We propose a new set of APIs that exposes the visible text of a Range along
with the ability to navigate this flat text representation. The concept of
innerText already exists on HTMLElement so we'll bring this same concept
to the AbstractRange interface. Additionally, we propose a adjust() method
on AbstractRange that operates on this computed flat text representation.
This roughly corresponds to capabilities User Agents have provided for
editing surfaces (e.g. the ability to navigate by character or word) which,
combined with the TC39 Intl.Segmenter
proposal, will remove the need for web developers to re-implement this
functionality (perhaps incorrectly). This combination of functionality makes it
such that authors can operate on a flat, user-visible text representation of
a portion of the DOM tree, while Range objects continue to stay rooted in DOM
positions that do not need to be directly updated.
The adjust() method modifies one of the Range endpoints by moving by a number
of code units (corresponding to the concept of code unit in the Unicode
standard) from the current DOM position.
This relative movement of endpoint can either be forward or backwards,
as indicated by the sign of the codeunits argument.
Note that due to the presence of features like CSS text-transform: uppercase,
a given code unit position in the computed innerText may not have an exact
mapping to a DOM position. In these cases, the DOM position may end up
being the same for distinct offsets in the computed innerText. Character
movement, i.e. movement by
user perceived character (see UAX #29 for more details)
can be performed by using the TC39 Intl.Segmenter,
currently a stage 4 proposal for addition to TC39 as of February 2022.
Similarly, mapping "word" and "sentence" segments to their code unit
offsets will allow authors to adjust ranges according to those concepts.
Here's an example of how a spellchecker might use Range.innerText to extract the visible text content of an editable region, perform an asynchronous spellcheck, then map those results back to Range objects which can then add visual effects via the CSS Highlight API.
async function initiateSpellcheck(editableRegion) {
// Create a range over the entire editable region.
let range = new Range();
range.setStart(editableRegion, 0);
range.setEnd(editableRegion, editableRegion.childNode.length);
// Check the visible text for spelling errors.
let editableText = range.innerText;
return Spellchecker.check(editableText).then((results) => {
// Verify text hasn't changed otherwise results are no longer
// valid.
if (editableText !== range.innerText)
return;
// `results` is an array of misspelled word + code unit offsets.
results.forEach((result) => {
let misspelling = new Range(range);
misspelling.adjust("start", result.offset);
misspelling.collapse(/*toStart*/ true);
misspelling.adjust("end", result.text.length);
// Add misspelling range to highlight map so that the
// squiggles are drawn underneath via Highlight API.
CSS.highlights.set("misspellings", new Highlight(new StaticRange(mispelling)));
});
});
}enum Endpoint {
"start",
"end"
}
partial interface Range {
readonly DOMString innerText;
void adjust(Endpoint endpoint, long codeunits);
}
No considerable privacy and security concerns are expected, but we welcome community feedback.

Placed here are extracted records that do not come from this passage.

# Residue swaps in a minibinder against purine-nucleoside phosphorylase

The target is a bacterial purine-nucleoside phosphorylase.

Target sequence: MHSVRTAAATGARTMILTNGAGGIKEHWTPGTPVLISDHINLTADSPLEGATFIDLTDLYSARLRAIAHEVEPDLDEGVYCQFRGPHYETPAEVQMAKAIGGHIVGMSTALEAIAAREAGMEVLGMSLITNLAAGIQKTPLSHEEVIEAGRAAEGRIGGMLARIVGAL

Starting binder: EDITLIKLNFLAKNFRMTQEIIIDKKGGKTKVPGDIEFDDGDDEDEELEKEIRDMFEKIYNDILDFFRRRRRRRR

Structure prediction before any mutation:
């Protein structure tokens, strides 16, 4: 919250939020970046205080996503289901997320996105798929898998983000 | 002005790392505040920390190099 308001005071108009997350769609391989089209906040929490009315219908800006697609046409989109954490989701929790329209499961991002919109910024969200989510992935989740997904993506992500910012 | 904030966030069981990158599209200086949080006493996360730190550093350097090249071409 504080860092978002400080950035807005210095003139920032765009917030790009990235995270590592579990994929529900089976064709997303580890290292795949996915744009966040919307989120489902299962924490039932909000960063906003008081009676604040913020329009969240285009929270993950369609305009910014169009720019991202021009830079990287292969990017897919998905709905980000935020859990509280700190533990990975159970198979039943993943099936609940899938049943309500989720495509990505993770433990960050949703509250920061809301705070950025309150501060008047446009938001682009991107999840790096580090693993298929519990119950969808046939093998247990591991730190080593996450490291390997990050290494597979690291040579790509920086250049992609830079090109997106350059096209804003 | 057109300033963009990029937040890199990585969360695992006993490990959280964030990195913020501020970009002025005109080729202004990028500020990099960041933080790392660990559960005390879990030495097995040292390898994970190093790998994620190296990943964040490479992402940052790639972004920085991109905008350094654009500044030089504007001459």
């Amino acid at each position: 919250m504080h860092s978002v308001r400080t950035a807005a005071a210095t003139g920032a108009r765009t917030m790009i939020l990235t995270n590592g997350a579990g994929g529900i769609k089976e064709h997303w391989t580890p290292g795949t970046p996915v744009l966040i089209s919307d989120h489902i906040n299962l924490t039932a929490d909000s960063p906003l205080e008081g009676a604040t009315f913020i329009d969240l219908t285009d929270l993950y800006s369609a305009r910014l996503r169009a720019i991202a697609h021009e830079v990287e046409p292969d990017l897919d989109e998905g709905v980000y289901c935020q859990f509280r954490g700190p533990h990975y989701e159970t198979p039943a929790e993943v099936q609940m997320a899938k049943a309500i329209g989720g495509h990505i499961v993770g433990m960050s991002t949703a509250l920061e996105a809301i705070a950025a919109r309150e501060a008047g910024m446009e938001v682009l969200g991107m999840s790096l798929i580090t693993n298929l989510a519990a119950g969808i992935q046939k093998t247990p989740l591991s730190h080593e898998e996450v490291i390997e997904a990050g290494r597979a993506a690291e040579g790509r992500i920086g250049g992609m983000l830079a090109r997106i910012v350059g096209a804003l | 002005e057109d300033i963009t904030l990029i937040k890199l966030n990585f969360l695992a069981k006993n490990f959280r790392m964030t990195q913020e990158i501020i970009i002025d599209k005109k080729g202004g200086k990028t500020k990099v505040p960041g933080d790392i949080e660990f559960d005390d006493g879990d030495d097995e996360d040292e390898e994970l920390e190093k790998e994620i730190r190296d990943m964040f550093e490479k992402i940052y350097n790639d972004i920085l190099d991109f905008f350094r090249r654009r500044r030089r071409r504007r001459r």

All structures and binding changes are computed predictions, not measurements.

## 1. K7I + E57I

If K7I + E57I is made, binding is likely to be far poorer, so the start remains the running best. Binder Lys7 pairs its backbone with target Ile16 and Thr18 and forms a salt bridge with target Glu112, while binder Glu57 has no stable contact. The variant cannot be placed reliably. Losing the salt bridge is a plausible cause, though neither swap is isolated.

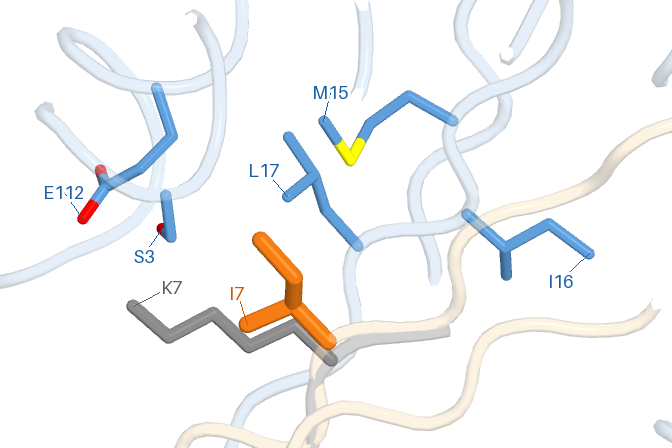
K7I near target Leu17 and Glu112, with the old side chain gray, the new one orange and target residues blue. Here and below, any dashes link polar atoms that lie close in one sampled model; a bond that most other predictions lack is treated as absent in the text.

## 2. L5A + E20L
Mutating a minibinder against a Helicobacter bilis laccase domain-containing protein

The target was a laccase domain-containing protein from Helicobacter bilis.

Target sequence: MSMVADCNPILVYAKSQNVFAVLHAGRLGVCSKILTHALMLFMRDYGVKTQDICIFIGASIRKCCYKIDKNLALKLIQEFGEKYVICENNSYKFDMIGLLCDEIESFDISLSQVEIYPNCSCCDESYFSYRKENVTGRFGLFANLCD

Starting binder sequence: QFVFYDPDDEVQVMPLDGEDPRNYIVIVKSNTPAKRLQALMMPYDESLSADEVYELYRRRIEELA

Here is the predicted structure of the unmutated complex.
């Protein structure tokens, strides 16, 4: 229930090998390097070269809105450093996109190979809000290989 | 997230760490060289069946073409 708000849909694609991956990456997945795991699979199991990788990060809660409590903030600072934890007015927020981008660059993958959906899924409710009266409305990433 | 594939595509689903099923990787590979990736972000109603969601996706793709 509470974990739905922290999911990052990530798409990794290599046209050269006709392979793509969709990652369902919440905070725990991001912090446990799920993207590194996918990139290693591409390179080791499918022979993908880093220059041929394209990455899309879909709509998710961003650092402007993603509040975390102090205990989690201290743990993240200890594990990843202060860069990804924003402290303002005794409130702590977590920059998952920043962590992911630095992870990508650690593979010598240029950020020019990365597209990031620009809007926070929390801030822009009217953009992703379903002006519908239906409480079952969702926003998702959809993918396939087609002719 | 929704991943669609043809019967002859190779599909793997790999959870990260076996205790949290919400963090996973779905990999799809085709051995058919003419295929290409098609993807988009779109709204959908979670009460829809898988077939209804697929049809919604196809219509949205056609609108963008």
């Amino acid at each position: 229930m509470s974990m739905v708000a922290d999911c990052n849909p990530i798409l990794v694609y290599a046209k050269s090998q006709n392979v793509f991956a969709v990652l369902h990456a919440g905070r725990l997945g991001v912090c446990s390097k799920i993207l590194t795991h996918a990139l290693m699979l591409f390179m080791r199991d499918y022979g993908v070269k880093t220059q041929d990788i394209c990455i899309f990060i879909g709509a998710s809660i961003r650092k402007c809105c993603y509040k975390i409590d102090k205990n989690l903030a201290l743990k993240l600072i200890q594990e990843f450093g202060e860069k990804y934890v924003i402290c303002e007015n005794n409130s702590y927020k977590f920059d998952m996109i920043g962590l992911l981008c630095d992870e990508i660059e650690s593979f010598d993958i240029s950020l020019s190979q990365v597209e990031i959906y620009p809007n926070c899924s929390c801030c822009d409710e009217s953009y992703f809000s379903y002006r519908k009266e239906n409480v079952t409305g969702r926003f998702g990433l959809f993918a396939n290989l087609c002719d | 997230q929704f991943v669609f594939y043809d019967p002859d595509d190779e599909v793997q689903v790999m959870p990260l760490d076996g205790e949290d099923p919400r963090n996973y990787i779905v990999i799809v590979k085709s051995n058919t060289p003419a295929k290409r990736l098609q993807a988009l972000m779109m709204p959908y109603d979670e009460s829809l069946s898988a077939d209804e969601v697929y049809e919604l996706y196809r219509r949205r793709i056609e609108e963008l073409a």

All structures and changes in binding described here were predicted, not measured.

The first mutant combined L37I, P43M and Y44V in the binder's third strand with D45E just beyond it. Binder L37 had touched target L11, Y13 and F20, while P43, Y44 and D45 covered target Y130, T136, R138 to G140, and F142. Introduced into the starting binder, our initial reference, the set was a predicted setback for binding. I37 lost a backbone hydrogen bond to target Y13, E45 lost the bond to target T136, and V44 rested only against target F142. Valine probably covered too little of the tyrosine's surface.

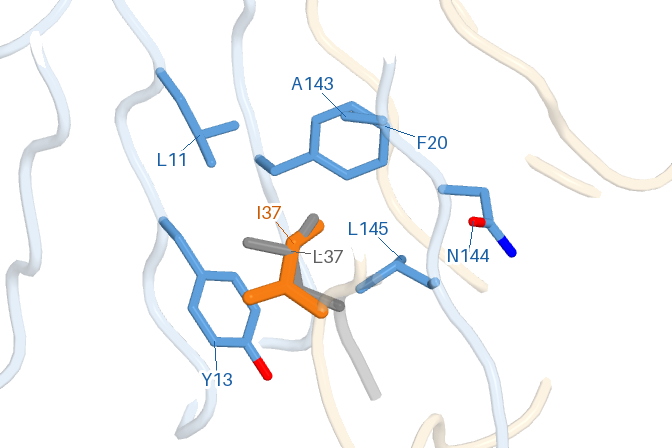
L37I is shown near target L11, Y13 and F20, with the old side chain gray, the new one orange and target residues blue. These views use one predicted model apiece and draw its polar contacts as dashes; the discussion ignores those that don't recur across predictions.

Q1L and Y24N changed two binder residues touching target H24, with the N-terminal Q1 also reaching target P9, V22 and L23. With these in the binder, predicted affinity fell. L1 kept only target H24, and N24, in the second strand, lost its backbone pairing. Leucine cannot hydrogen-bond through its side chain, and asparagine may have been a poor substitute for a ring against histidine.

In particular, the only additional information this proposal exposes is a mapping between computed text and DOM, both of which are already accessible via JavaScript.
DOM positions and innerText do not always map 1:1. In these situations we will need to be careful to precisely define how the API behaves (i.e. moving by a code unit may not end up adjusting the DOM Range).
Movement through bi-directional text can be done visually or logically.
Currently Blink only performs logical movement, which seems to be a good
fit when the adjust() abstraction is operating on code units. However, if
this evolves we will need to consider if the movement should be
configuable, follow user preference, or limited to logical movement
only (or perhaps needs more evaluation independently).